Syphilis can progress to inflammatory lesions throughout the body and ultimately heart and organ problems, the USPSTF writes in JAMA. At any point, the infection can spread to the central nervous system, causing complications such as blindness and dementia.
In 2014, the number of new U.S. syphilis infections reached nearly 20,000, compared to 5,979 cases in 2005, according to the Centers for Disease Control and Prevention (CDC).
The USPSTF says most syphilis infections in the U.S. in 2014 were in men who have sex with men. People with HIV are also at high risk for the infection, as are certain minority groups, geographic areas and young men.

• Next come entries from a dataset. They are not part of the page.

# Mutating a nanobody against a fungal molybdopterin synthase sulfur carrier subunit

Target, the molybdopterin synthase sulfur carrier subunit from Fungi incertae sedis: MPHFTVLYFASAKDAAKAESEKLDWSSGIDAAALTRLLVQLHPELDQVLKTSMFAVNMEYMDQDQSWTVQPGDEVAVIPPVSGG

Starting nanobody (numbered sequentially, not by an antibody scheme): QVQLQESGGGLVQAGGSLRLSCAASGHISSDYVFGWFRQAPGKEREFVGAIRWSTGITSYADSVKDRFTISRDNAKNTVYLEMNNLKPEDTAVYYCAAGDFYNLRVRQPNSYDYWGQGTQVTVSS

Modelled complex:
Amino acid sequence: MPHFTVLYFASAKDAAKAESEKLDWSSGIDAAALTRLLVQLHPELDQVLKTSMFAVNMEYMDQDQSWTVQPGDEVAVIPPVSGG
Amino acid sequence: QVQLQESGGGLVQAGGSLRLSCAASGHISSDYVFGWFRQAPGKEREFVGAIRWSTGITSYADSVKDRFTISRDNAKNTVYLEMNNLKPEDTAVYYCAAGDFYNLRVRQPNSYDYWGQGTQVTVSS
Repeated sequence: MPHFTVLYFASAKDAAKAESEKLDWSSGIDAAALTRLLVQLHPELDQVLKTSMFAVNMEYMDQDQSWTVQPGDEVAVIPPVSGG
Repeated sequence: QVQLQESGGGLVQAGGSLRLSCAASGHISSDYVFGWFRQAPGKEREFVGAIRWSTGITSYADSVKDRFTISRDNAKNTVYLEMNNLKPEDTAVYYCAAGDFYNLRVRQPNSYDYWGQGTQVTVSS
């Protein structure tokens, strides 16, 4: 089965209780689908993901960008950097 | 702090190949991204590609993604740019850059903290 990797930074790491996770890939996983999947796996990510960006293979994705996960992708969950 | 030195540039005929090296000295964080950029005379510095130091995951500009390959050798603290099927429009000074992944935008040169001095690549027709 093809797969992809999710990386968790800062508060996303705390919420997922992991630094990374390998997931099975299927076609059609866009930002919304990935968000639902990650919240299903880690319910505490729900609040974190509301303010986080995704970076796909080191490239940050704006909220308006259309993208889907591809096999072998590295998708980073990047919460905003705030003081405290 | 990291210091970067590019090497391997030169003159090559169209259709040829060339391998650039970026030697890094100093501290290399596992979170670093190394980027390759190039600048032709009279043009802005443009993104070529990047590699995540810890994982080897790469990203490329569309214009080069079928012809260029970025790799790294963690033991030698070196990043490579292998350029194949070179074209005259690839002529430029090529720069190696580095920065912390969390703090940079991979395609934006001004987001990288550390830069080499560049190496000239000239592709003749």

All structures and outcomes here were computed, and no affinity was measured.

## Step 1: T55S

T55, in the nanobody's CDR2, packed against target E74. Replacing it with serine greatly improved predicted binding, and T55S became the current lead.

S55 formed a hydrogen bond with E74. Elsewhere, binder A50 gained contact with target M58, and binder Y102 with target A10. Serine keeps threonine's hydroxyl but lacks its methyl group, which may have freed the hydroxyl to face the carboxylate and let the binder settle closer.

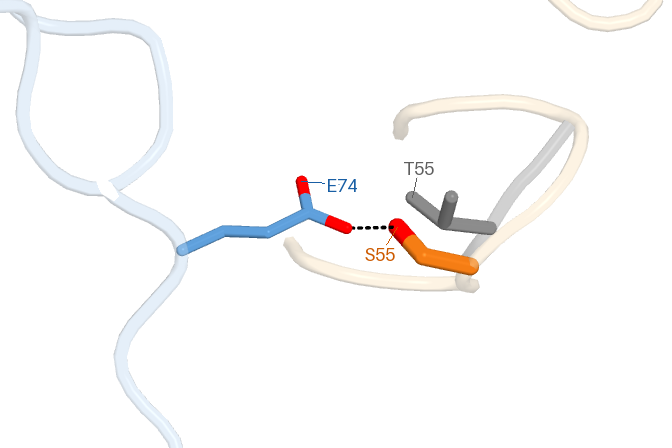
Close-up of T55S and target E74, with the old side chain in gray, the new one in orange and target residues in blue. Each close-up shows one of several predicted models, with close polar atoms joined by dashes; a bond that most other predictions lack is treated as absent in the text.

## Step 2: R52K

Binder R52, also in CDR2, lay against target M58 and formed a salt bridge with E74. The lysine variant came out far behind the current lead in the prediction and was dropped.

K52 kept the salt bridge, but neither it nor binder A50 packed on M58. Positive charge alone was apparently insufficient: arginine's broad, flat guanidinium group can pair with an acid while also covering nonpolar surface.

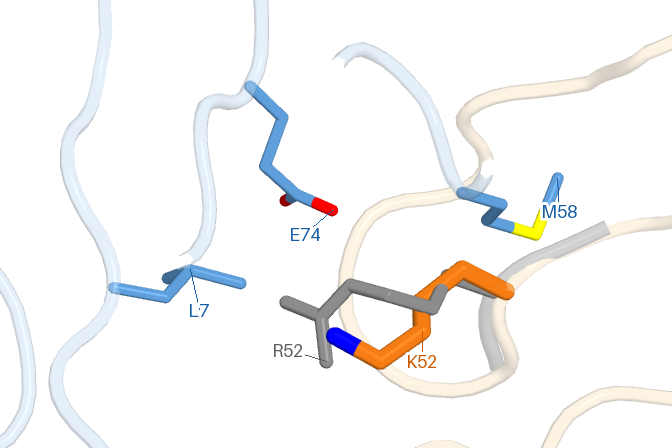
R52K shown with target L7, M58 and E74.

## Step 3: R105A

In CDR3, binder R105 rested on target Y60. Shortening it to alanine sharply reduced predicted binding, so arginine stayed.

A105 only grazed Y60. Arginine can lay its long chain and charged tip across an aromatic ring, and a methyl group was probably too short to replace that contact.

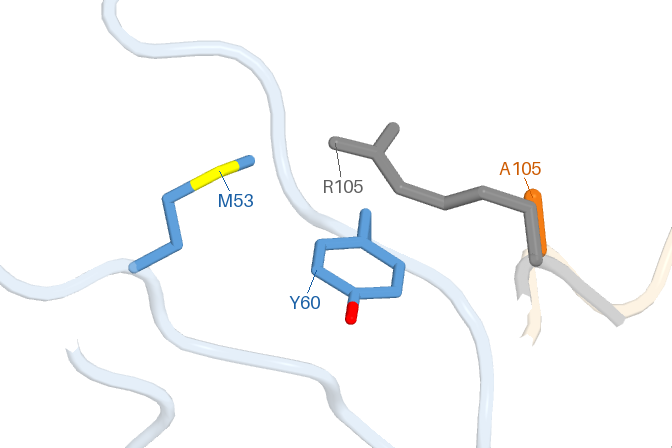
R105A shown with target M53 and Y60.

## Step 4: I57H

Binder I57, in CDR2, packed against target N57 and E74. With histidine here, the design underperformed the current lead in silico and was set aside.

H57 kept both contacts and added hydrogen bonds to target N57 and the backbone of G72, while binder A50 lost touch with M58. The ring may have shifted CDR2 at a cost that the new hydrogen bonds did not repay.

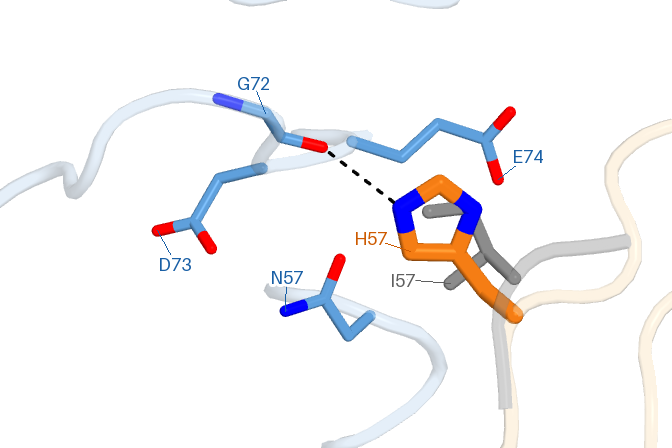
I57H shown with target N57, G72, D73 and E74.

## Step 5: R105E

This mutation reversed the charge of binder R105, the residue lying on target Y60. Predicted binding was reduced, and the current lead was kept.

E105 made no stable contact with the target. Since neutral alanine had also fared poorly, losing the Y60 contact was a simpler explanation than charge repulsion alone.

Kurth said there is a solid testing approach and very effective and relatively inexpensive treatment regimens for syphilis.
The USPSTF can’t say how often screening should be done, however. Some studies suggest improved detection when men who have sex with men and people with HIV are screened every three months, compared to every year.
The test is a two-step process which requires two positive results. The CDC recommends penicillin G benzathine as treatment.
Treating syphilis with antibiotics can lead to “substantial health benefits” by curing the infection, preventing late-stage disease and stopping its transmission to other people, according to the USPSTF.
The panel says the harms of screening “are likely to be small, including false-positive results that lead to further testing, anxiety, and possible stigma. Harms of treatment, such as allergic reactions to penicillin, are also small.”
In an editorial, two researchers say the resurgence of syphilis is disheartening, given the availability of tools to combat it.
Lack of funding, changing sexual behaviors and a focus on HIV infections may have contributed to the increase in syphilis infections, write Dr. Charles Hicks, of the University of California, San Diego and Dr. Meredith Clement, of Duke University in Durham, North Carolina.
“The good news is that fixing what has gone wrong does not require huge capital investment, breakthrough technological advances, or massive restructuring of our health care systems,” they write. “Improvements are at hand and require mostly focus and commitment on the part of the health care community.”